* [EXERCISE REQUIREMENTS]: Exactly as written, copy the lines of the data below from the first through the one containing "Predicted starting complex, target".

--- RAW DATA ---

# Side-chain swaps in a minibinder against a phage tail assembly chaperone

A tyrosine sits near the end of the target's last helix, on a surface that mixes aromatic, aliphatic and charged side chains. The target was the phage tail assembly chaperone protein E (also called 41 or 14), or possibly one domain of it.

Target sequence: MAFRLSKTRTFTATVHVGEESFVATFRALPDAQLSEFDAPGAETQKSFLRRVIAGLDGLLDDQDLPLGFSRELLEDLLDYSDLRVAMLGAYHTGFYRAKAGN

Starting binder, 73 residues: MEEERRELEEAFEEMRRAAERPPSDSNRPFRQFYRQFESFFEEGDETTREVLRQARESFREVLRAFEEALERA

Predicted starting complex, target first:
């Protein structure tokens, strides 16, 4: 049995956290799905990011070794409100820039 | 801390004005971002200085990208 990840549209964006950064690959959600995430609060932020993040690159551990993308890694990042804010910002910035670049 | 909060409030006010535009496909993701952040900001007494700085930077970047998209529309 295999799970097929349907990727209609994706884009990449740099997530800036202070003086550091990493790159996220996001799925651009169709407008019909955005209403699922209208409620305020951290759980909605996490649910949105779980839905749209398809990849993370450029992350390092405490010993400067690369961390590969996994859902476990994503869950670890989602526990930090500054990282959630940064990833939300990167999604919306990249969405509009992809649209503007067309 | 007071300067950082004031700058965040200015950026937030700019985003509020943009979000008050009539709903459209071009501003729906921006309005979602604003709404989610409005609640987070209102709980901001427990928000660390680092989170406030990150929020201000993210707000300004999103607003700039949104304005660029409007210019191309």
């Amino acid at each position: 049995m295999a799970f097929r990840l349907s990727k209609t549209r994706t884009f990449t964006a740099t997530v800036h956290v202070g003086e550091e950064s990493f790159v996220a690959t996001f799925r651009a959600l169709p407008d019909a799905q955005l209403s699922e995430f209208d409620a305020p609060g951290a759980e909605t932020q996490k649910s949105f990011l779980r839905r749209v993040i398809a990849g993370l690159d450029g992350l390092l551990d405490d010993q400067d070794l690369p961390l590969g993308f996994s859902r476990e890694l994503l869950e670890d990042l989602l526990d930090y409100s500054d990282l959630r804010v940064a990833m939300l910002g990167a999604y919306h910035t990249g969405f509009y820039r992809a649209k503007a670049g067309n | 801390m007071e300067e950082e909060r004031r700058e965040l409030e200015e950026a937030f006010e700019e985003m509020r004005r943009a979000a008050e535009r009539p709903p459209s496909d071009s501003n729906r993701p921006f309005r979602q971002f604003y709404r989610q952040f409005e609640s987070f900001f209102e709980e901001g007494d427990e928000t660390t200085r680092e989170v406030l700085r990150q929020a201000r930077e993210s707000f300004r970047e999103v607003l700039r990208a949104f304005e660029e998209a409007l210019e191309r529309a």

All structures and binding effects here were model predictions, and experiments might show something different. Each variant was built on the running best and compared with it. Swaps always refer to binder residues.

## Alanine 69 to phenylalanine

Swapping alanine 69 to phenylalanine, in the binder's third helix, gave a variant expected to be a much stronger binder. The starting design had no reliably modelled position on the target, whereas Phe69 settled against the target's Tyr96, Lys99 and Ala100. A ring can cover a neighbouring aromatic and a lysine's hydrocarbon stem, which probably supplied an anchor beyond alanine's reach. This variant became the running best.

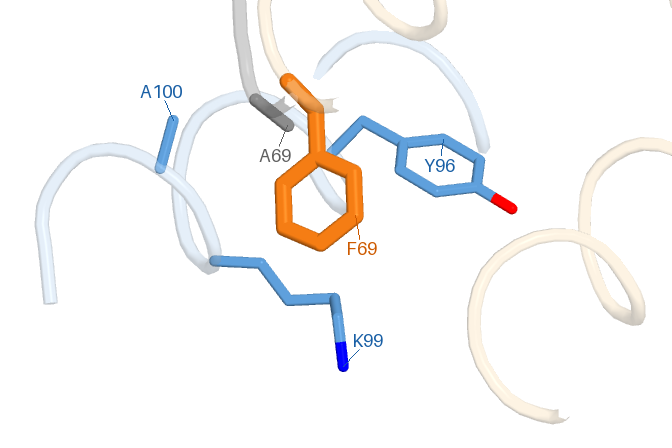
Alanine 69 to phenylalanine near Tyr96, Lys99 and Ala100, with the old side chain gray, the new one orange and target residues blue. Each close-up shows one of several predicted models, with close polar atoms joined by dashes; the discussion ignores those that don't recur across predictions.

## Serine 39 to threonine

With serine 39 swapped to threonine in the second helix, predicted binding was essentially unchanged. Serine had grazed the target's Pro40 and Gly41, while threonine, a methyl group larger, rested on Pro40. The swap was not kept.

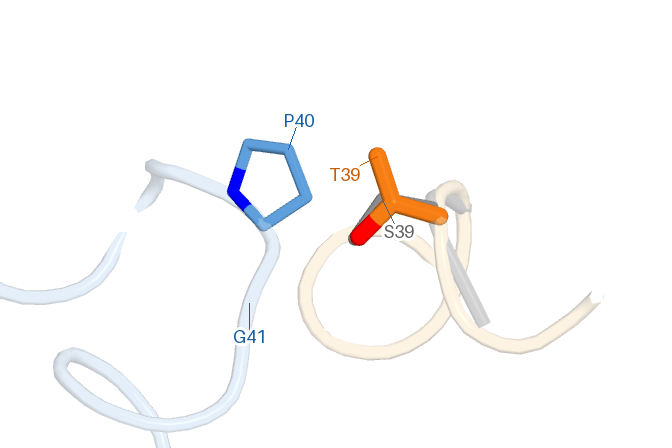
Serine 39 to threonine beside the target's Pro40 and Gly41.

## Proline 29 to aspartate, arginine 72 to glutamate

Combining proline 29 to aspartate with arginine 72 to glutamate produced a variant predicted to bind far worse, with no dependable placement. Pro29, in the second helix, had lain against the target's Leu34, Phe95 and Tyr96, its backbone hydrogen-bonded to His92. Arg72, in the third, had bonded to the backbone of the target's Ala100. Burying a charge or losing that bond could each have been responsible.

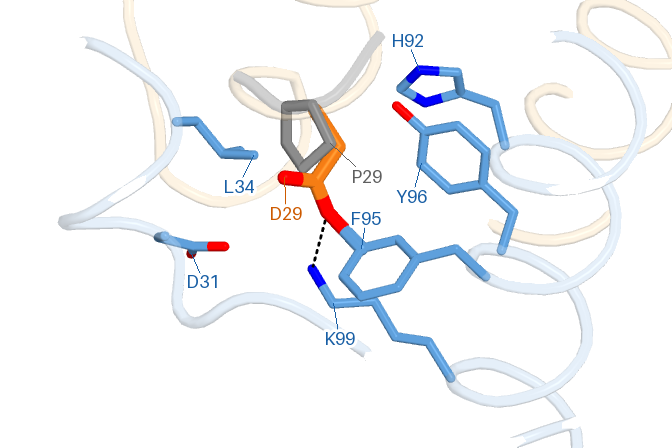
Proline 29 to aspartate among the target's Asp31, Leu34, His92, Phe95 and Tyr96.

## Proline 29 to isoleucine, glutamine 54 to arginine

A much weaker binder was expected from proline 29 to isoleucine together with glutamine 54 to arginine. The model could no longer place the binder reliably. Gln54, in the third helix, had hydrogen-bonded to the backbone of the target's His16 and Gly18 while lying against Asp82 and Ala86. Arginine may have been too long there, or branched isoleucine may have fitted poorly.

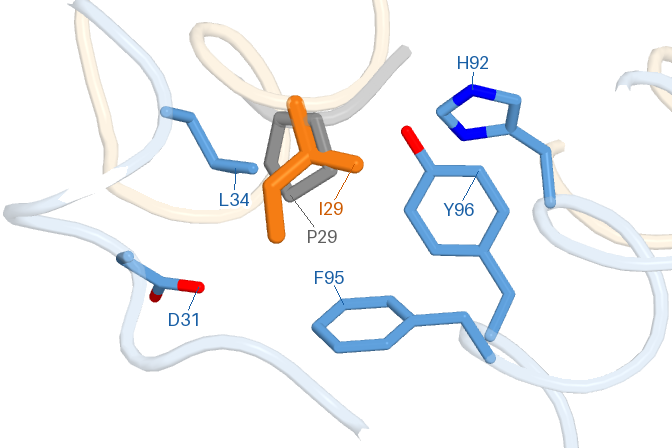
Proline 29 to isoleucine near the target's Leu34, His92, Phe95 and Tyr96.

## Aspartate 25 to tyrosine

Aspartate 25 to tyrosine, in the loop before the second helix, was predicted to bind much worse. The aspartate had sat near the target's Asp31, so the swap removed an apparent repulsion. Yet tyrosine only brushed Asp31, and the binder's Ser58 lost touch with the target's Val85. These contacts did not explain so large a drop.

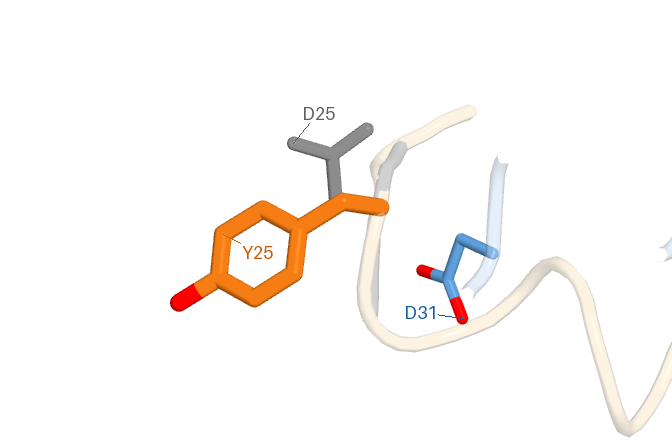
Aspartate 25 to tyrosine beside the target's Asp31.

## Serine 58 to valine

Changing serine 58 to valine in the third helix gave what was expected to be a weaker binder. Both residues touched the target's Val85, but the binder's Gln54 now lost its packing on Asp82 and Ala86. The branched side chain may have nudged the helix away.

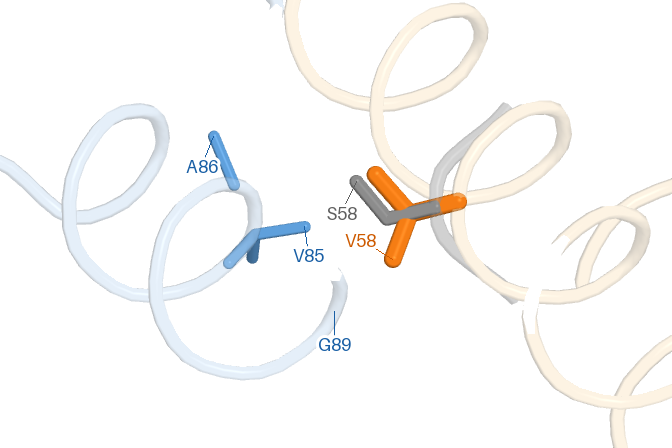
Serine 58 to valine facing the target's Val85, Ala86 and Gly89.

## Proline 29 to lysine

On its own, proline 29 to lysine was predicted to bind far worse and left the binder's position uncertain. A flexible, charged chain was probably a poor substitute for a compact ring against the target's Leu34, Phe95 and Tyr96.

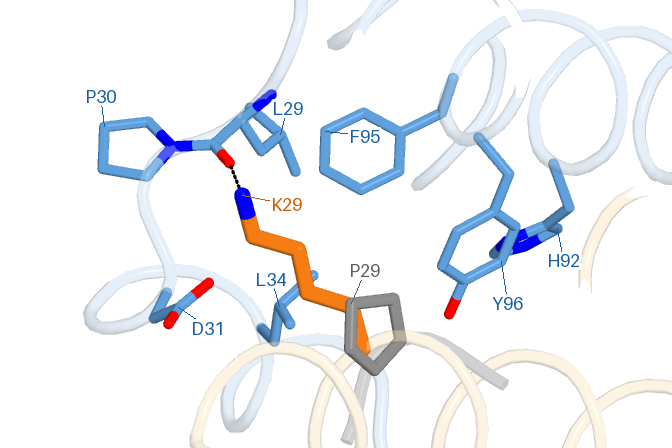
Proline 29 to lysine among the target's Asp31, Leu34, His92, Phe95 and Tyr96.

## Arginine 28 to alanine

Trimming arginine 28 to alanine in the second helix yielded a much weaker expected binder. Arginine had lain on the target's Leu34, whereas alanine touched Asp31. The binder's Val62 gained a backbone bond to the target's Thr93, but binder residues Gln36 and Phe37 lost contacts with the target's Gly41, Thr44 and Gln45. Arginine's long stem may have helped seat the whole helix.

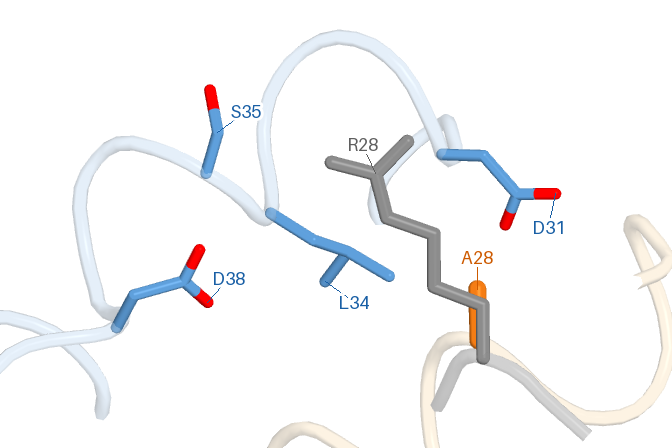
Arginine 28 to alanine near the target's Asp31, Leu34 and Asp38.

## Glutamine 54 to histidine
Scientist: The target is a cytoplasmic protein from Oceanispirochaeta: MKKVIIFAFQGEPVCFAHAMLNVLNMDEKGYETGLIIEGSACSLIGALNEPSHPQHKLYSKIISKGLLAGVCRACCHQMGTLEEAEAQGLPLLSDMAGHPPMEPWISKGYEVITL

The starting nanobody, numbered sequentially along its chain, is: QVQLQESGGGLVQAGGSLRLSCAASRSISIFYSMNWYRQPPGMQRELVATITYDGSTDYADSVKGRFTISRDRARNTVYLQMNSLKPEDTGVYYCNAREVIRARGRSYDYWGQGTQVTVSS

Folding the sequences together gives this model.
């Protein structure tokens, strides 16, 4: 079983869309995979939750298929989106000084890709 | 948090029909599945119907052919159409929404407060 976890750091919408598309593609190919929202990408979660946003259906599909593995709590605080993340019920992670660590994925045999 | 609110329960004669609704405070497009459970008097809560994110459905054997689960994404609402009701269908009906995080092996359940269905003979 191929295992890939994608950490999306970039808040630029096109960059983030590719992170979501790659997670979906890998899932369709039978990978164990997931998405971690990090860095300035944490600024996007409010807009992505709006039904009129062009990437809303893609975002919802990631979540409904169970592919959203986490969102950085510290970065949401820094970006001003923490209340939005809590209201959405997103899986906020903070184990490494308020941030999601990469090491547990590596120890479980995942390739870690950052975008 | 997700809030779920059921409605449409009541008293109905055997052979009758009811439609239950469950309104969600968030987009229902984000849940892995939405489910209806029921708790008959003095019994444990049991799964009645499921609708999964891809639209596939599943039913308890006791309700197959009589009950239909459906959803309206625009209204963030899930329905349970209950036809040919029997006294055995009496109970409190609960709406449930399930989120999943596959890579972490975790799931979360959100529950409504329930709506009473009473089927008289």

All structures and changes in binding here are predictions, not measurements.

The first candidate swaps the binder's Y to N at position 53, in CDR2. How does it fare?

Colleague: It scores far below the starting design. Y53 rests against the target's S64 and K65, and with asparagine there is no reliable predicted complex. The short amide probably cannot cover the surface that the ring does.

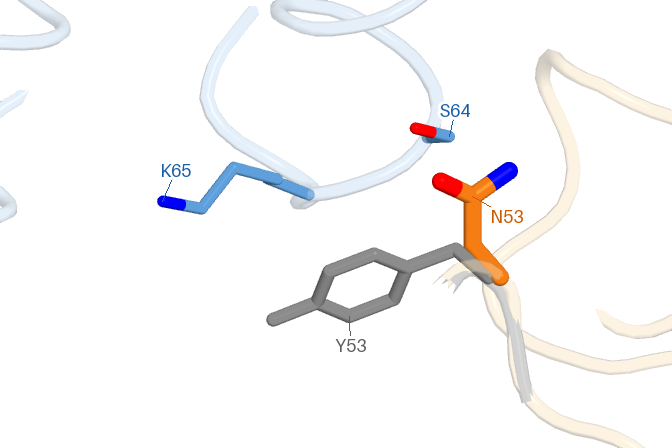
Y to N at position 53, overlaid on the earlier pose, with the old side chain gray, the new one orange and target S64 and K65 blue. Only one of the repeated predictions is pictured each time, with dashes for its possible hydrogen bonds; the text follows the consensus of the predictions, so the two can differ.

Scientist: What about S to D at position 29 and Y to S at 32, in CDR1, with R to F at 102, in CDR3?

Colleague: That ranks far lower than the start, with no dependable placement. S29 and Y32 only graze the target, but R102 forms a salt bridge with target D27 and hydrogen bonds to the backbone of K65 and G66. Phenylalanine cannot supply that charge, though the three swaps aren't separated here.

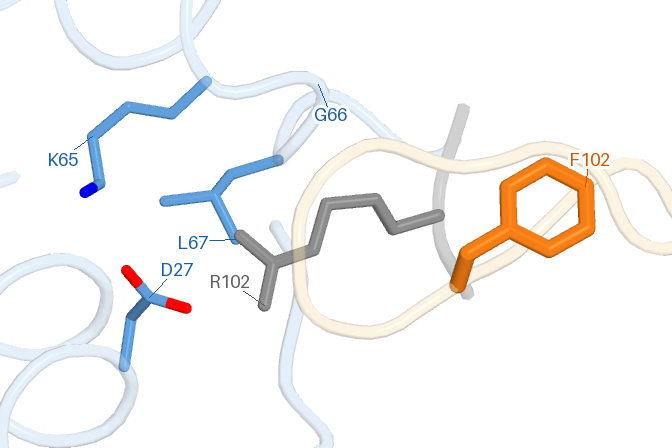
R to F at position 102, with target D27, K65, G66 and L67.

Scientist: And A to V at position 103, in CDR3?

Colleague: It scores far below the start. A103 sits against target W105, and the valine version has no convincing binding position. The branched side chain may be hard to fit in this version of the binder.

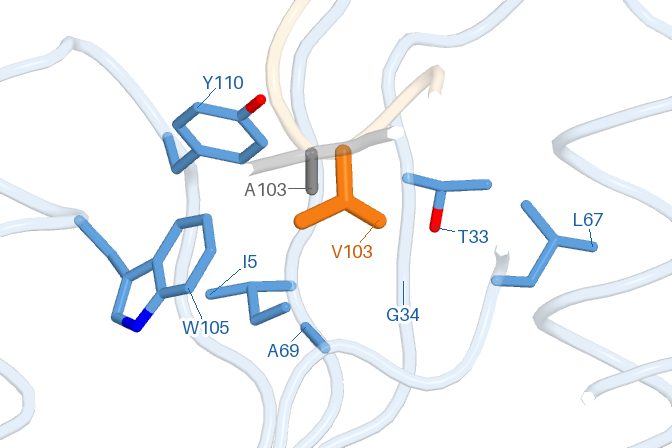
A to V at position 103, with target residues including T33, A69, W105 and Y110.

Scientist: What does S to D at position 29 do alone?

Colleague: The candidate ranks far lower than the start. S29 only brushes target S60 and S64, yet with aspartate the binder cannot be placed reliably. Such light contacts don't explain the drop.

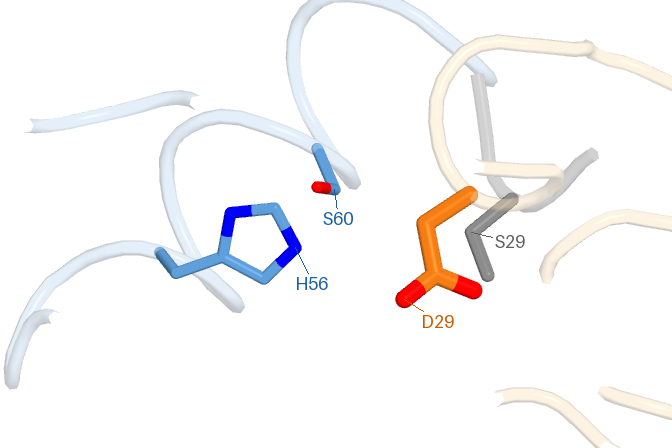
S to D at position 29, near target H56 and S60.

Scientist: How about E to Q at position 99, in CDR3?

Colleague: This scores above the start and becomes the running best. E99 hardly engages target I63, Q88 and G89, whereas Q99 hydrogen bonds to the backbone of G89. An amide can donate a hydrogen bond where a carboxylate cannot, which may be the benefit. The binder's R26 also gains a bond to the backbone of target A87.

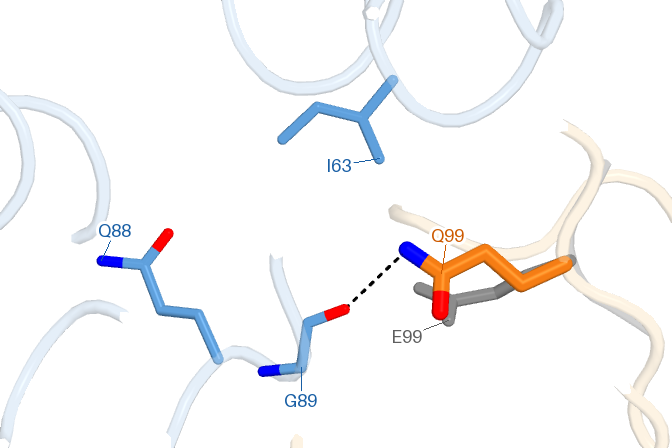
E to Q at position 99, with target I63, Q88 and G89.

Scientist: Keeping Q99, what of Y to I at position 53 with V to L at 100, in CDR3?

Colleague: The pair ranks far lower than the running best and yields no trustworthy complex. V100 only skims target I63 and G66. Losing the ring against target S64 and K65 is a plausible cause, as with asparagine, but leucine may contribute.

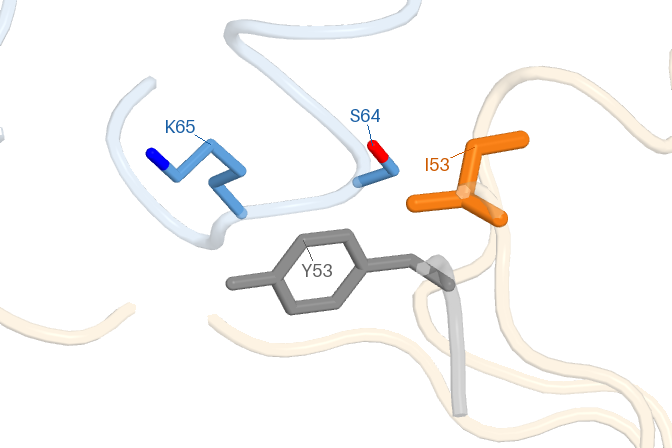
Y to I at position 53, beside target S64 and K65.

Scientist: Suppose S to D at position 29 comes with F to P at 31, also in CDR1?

---

* [EXERCISE RESULT]:
# Side-chain swaps in a minibinder against a phage tail assembly chaperone

A tyrosine sits near the end of the target's last helix, on a surface that mixes aromatic, aliphatic and charged side chains. The target was the phage tail assembly chaperone protein E (also called 41 or 14), or possibly one domain of it.

Target sequence: MAFRLSKTRTFTATVHVGEESFVATFRALPDAQLSEFDAPGAETQKSFLRRVIAGLDGLLDDQDLPLGFSRELLEDLLDYSDLRVAMLGAYHTGFYRAKAGN

Starting binder, 73 residues: MEEERRELEEAFEEMRRAAERPPSDSNRPFRQFYRQFESFFEEGDETTREVLRQARESFREVLRAFEEALERA

Predicted starting complex, target first:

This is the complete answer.